Patients that suffer from retinitis pigmentosa gradually succumb to complete vision loss as there is currently no cure for this condition, although various supportive therapies are available.

In recent years, there has been scientific interest in the use of stem cells for the treatment of retinitis pigmentosa, including in Malaysia.

A phase I clinical study using Wharton's jelly-derived mesenchymal stem cells was carried out on two local patients – a 65-year-old man and a 57-year-old woman, who have both had the condition for over 20 years – starting in November 2020.

Mesenchymal stem cells are multipotent stem cells with self-renewing capacities and are able to differentiate into multiple cell types such as fat cells, cartilage cells, bone cells, muscle cells and more.

They also contain immunomodulatory properties and paracrine effects, which can potentially restore photoreceptor cells, i.e. the cells that are responsible for the ability to see.

In retinitis pigmentosa, there is a significant loss of these cells, which leads to permanent loss of vision.

In the study, which was published in the Medical Journal of Malaysia last September (2022), the mesenchymal stem cells were injected into an area known as the subtenon space, deep within the eye cavity.
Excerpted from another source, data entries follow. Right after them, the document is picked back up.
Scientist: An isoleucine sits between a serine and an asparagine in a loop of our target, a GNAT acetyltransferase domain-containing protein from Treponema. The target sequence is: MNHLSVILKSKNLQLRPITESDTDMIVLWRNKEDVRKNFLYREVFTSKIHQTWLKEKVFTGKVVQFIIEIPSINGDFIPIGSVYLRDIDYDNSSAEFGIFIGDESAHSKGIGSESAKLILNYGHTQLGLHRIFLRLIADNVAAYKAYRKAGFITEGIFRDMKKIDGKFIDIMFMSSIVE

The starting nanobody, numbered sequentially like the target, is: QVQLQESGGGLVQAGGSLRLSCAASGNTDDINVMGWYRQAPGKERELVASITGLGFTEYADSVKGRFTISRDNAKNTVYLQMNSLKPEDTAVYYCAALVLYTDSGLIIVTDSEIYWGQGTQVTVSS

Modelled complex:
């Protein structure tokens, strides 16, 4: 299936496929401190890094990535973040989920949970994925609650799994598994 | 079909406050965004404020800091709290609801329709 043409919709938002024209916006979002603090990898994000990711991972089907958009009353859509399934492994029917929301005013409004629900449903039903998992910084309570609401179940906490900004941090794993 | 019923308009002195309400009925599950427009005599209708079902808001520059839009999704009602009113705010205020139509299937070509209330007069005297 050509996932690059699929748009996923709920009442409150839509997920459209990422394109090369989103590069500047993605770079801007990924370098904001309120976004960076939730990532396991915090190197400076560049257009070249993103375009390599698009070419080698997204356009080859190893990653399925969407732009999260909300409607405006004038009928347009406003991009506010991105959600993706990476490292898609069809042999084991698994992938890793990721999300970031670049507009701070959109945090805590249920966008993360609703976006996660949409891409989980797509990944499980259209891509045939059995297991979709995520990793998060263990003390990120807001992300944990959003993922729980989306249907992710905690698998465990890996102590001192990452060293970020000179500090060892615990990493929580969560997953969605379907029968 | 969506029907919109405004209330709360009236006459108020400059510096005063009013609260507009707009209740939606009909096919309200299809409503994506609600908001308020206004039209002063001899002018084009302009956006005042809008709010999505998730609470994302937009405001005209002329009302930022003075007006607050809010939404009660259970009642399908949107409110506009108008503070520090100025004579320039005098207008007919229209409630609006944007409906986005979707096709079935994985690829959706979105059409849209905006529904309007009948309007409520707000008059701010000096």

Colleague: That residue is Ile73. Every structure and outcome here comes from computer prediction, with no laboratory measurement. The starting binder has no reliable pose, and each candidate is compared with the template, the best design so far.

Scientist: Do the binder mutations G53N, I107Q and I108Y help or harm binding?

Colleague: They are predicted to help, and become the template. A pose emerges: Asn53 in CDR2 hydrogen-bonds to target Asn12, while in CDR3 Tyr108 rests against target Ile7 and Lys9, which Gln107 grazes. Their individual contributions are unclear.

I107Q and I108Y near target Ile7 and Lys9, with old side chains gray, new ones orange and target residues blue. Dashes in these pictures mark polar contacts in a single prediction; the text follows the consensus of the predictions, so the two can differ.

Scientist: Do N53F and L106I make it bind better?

After four injections and a year of follow-up, both patients did not suffer any further deterioration to their vision and visual field, nor did they experience any adverse side effects from the injections.

Says co-lead investigator Datuk Dr Nor Shahidah Khairullah: “Our report indicates one patient showed the ability to identify and appreciate colours that he was not able to distinguish previously.
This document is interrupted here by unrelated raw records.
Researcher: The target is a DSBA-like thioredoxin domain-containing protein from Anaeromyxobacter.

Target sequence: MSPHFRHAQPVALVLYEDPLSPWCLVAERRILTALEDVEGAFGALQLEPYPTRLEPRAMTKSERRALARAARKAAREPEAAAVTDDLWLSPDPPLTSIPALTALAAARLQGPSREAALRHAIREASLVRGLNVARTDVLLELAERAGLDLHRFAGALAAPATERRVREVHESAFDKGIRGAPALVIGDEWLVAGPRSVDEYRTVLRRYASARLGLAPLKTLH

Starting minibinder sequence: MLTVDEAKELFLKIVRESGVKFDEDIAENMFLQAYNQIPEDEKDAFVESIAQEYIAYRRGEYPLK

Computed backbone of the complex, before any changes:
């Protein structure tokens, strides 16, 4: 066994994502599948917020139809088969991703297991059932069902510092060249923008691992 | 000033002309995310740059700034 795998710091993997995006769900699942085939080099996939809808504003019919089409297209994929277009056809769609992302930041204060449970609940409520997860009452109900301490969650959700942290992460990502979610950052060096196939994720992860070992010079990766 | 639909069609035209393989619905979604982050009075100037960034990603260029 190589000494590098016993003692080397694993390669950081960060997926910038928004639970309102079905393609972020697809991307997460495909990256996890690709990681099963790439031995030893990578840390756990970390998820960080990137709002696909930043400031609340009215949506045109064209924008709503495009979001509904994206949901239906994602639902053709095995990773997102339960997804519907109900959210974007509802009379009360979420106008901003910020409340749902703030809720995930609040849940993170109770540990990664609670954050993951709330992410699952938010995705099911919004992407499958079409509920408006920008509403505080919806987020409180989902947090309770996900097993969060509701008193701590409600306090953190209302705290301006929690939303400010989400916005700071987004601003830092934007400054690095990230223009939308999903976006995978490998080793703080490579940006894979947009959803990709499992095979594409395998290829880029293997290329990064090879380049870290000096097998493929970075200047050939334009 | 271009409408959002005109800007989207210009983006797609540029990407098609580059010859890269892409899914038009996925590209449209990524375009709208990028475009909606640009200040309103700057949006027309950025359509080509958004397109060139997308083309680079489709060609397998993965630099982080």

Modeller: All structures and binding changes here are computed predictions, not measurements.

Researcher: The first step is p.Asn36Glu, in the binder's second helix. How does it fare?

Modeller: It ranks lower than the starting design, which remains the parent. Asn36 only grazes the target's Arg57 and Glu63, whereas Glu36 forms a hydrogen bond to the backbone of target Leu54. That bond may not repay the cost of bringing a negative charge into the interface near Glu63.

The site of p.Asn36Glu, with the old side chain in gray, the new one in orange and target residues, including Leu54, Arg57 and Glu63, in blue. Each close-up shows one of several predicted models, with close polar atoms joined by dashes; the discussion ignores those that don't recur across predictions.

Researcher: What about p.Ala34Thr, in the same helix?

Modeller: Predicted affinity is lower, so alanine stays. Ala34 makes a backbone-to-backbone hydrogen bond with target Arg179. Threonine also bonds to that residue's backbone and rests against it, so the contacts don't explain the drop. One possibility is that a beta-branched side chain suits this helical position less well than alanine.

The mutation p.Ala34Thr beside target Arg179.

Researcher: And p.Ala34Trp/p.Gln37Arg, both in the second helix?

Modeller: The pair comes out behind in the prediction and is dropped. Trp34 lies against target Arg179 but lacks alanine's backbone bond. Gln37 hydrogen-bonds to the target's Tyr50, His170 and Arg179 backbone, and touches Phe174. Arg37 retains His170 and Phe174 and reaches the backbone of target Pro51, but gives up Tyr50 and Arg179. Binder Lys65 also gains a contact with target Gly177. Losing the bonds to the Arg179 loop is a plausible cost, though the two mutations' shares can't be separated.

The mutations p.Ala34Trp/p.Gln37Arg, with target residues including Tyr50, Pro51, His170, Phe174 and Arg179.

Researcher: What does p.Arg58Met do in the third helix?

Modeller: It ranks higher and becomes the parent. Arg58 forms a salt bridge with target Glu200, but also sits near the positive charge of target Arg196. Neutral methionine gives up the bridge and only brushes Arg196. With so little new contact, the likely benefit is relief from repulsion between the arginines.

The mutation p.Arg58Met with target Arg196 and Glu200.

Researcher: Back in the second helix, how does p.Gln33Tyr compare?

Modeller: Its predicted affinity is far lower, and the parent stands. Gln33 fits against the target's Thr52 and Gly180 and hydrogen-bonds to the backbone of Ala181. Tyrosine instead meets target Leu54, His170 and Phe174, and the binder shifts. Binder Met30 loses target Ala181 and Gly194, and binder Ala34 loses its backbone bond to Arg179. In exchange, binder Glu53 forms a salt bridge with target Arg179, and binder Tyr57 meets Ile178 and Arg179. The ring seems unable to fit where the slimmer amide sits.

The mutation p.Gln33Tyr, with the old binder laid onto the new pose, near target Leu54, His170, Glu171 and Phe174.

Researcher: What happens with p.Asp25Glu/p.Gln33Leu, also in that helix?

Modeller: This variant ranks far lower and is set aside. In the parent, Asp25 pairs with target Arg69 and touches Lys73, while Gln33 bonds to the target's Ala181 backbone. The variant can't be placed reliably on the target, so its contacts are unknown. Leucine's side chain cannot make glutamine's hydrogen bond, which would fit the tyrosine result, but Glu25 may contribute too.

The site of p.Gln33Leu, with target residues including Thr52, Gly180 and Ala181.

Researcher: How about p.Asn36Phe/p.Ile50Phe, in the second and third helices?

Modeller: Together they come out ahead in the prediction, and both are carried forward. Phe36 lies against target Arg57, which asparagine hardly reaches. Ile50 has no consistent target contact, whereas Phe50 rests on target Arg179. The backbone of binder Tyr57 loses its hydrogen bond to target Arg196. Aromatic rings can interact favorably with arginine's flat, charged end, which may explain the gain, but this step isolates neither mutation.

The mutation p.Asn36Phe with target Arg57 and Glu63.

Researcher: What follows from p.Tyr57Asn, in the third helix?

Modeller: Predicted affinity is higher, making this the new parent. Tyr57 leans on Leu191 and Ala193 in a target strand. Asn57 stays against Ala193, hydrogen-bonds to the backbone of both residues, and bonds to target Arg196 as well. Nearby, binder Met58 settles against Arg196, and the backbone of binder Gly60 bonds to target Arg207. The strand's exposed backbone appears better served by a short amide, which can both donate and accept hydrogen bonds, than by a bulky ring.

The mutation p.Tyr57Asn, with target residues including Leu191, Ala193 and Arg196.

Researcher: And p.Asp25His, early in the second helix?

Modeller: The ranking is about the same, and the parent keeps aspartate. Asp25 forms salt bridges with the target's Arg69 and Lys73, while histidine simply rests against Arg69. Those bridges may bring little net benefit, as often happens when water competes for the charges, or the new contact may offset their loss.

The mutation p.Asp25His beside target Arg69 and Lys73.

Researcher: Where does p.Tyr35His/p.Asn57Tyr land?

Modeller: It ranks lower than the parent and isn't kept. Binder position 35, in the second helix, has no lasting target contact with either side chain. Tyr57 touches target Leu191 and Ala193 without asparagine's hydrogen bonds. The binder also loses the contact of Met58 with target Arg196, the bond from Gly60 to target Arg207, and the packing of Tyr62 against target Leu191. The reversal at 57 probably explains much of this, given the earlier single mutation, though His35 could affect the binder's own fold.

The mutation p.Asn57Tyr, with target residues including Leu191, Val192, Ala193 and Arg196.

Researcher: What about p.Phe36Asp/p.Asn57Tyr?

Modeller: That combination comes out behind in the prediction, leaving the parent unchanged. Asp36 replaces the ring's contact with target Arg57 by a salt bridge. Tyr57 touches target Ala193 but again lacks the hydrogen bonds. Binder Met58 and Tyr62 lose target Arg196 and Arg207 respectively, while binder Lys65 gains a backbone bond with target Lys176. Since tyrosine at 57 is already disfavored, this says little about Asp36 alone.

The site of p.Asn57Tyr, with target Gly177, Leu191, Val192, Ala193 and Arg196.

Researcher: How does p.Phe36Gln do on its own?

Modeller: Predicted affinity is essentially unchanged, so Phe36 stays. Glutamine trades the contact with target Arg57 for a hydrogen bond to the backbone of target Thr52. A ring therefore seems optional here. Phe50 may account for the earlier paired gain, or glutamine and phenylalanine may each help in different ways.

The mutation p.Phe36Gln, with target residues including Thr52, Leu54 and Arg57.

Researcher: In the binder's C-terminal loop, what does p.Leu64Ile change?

"After treatment, both patients can now enjoy the colourful world with more definitive brightness, improvement in vision precision on estimated distance and incoming vehicles in real road conditions, and clearer vision, especially during first half of the day.”

Co-lead investigator Angelina Tiah notes that the promising results of this initial study allows them to now move into phase 2 clinical trials for this treatment.

Phase 2 clinical trials involve a larger group of patients, and further tests the safety and effectiveness of a particular treatment.

Tiah is the chief scientist at local biopharmaceutical company Cellaax Therapy, while Dr Nor Shahidah is the company's medical advisor.

The treatments were administered by Hospital Shah Alam Department of Ophthalmology head and consultant ophthalmologist Datuk Dr Nor Fariza Ngah, and her colleague, consultant ophthalmologist Dr Roslin Azni Abdul Aziz.